Chrissy Teigen: Soak in a Garlicky Marinade
Chrissy Teigen admits in her cookbook, Cravings, that she's normally a traditionalist when it comes to steak (page 206), but her husband John Legend's "best marinade in existence" changed her mind. A lot goes into it — soy sauce and garlic, for starters — and after marinating for eight hours, you're on your way to juicy, flavor-packed steak. "I would probably still go simple if I was staring at the most beautiful piece of beef I've ever seen, but use this tangy marinade on a nice, solid rib eye, and I promise you, it will be hard for you to have it any other way," she wrote.
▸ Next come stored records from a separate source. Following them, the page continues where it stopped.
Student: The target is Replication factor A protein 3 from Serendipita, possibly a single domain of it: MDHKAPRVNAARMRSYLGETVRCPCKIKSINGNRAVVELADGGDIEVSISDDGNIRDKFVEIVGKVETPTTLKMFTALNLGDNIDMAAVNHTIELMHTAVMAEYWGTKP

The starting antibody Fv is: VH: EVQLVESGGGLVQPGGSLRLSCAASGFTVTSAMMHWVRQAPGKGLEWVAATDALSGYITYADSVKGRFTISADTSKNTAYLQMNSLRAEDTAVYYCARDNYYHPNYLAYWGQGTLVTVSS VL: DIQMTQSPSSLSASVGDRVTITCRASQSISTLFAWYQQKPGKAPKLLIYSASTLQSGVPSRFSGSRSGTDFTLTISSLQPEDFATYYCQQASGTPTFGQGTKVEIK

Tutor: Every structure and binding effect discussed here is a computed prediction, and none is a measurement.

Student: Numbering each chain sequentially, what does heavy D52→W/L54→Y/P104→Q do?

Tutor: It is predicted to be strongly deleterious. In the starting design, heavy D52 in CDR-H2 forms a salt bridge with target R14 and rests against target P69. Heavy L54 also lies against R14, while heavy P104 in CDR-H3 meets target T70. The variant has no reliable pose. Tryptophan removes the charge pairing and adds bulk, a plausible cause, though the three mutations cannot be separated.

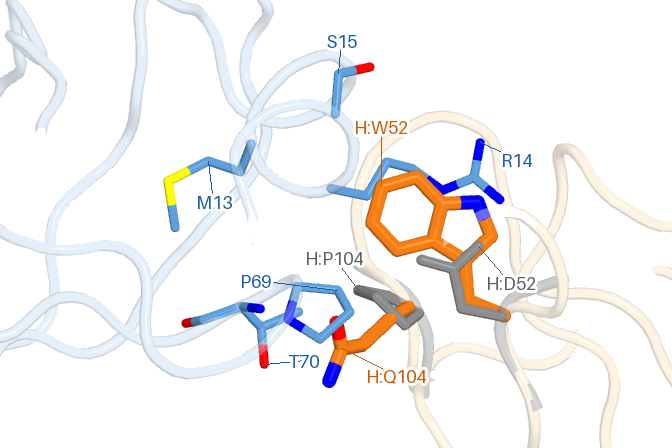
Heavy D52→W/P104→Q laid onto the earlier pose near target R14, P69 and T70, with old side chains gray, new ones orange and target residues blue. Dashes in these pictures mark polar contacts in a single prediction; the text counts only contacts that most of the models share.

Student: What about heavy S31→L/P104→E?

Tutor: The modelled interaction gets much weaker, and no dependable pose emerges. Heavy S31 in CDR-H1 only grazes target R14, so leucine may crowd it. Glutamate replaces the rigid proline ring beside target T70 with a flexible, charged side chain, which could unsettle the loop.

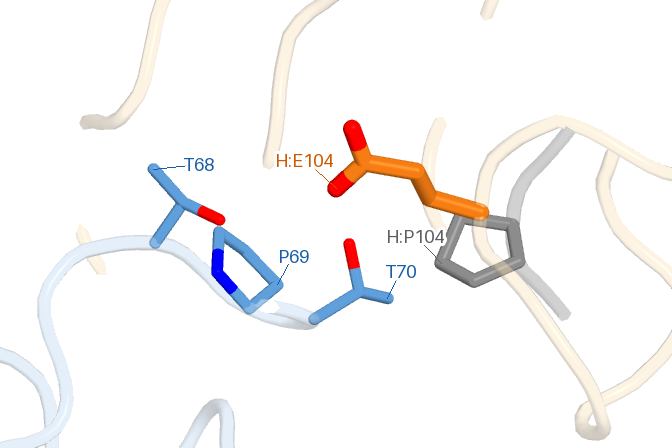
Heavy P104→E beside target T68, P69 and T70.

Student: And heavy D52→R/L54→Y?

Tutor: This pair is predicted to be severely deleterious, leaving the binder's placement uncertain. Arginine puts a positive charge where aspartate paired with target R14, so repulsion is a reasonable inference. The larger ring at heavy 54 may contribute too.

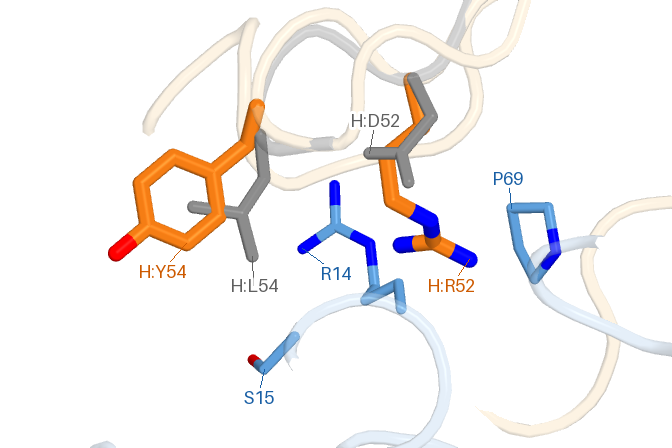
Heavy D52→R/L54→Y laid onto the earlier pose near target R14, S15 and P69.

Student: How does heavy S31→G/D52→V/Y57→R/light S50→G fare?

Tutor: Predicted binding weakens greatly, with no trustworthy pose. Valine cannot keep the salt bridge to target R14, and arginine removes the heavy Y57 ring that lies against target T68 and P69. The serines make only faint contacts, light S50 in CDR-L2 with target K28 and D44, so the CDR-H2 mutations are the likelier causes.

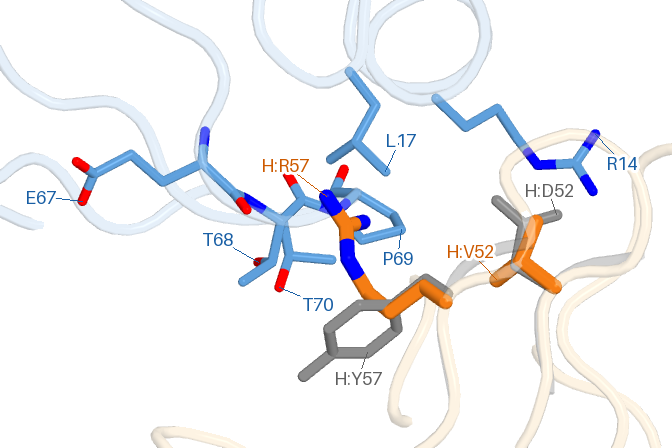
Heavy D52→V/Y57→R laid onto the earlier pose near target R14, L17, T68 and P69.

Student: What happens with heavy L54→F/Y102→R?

Tom Colicchio: Grill on Each Side
Top Chef's Tom Colicchio recommends turning the steak a total of six times while it's on the grill (grill it for three to four minutes on each side, including the edges). He also recognizes that quality is more important than quantity when it comes to steak. In an interview with POPSUGAR, he said, "start with buying the perfect steak — you can't buy a lousy piece of meat and make it great."
Bobby Flay: Perfectly Grilled
Bobby Flay, master of the grill, doesn't bother with anything complicated for his perfectly grilled steak recipe. All you need is steak, oil, and salt and pepper — and Bobby always recommends oiling the meat itself, not the grill or pan.